:: INFORMATION ::
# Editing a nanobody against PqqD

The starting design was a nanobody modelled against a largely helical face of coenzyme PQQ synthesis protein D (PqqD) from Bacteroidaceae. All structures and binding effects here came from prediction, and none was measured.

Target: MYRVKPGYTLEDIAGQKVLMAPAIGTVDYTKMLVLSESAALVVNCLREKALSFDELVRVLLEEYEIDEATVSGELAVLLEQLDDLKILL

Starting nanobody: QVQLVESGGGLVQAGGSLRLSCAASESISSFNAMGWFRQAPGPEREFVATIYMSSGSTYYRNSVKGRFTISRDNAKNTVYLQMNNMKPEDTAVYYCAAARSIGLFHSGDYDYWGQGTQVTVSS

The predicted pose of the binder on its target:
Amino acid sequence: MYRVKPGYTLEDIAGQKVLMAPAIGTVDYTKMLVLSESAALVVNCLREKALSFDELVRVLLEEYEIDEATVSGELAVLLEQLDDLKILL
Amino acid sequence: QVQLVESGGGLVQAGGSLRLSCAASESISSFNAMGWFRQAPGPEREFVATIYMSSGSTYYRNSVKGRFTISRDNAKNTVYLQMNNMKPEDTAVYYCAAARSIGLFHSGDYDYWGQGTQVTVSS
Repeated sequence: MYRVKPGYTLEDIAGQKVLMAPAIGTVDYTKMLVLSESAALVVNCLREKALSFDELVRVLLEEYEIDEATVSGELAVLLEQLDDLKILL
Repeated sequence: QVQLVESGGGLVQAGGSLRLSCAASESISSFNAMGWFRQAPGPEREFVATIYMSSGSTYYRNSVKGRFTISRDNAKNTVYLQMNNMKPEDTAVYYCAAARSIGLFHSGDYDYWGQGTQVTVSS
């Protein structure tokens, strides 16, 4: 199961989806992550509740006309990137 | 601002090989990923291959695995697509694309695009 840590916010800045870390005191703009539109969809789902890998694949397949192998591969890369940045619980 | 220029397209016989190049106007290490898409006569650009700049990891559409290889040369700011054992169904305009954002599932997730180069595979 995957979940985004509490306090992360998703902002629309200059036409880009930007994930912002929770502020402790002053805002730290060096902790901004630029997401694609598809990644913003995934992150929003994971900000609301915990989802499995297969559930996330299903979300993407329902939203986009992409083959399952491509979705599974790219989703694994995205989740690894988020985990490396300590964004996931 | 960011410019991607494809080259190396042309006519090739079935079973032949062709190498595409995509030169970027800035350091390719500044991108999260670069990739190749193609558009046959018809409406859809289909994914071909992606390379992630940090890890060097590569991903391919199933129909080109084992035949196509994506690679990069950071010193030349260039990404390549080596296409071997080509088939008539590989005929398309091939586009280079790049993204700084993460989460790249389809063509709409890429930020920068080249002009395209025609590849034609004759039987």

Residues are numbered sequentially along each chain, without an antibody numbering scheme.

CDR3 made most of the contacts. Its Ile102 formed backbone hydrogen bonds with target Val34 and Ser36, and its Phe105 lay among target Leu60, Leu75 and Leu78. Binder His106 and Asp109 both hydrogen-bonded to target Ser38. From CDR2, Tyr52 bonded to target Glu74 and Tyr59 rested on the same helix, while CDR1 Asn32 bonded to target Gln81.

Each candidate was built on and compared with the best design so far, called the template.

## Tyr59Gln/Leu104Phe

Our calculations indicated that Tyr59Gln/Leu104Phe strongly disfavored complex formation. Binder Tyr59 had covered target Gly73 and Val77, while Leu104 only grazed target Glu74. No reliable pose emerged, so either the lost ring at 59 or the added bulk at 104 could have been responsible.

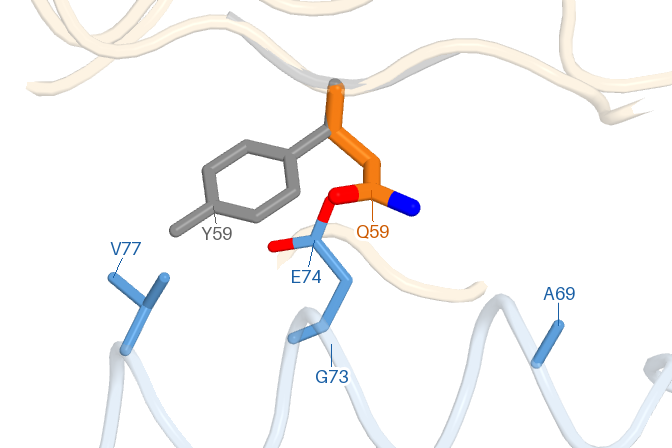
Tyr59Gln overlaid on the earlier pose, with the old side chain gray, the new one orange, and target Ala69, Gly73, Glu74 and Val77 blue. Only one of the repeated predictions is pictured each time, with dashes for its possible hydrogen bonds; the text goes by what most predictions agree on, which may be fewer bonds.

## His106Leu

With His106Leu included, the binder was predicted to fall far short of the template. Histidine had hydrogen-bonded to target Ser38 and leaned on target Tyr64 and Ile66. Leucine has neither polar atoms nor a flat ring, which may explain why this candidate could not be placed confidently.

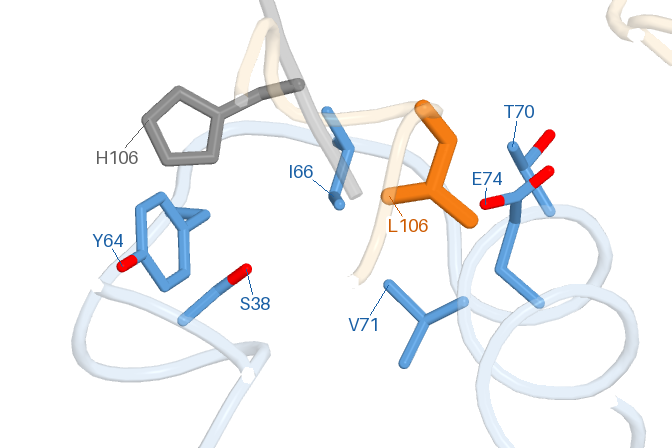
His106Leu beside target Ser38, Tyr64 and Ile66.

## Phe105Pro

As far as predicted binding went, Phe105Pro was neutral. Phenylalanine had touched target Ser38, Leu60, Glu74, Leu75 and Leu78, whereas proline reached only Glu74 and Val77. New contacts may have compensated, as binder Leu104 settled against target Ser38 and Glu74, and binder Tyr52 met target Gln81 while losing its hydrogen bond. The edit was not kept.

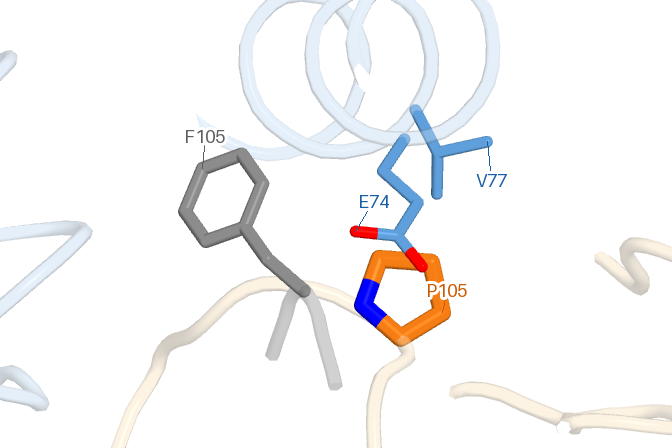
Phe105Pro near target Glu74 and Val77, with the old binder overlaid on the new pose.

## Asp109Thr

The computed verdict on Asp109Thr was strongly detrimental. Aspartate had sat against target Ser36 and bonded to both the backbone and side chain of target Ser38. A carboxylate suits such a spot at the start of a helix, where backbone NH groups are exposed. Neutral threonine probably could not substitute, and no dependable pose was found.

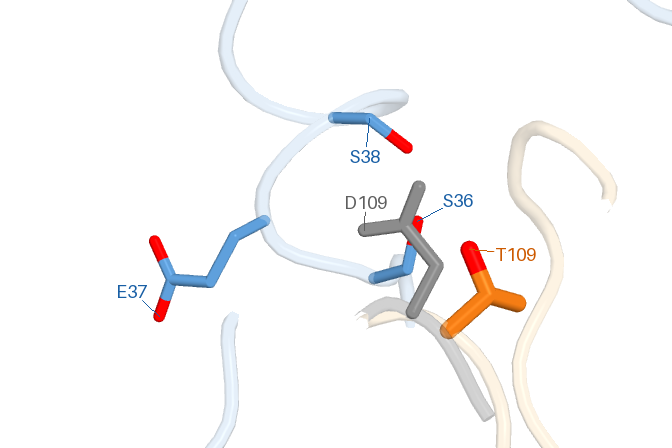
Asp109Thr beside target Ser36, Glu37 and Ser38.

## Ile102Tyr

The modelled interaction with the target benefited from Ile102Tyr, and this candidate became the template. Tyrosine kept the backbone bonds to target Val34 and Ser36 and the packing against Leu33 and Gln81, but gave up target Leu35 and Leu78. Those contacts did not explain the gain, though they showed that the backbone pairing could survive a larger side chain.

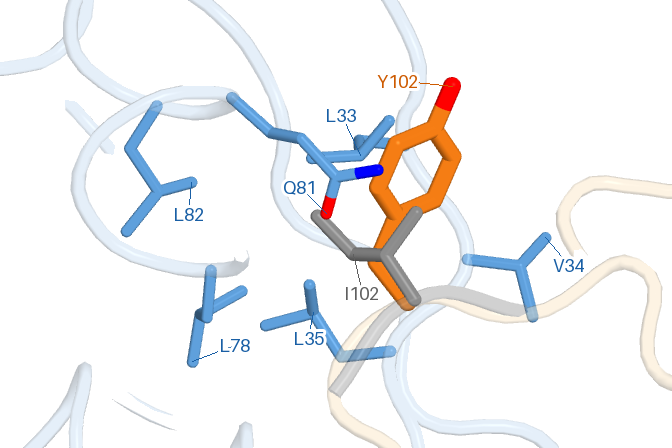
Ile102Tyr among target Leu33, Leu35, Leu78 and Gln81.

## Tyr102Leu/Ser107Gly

:: PROBLEM TO SOLVE ::
Please copy, exactly as written, every line in the listing above from the line with "## Tyr59Gln/Leu104Phe" up to and including the line with "Our calculations indicated".

:: SOLUTION FOR THIS EXERCISE ::
## Tyr59Gln/Leu104Phe

Our calculations indicated that Tyr59Gln/Leu104Phe strongly disfavored complex formation. Binder Tyr59 had covered target Gly73 and Val77, while Leu104 only grazed target Glu74. No reliable pose emerged, so either the lost ring at 59 or the added bulk at 104 could have been responsible.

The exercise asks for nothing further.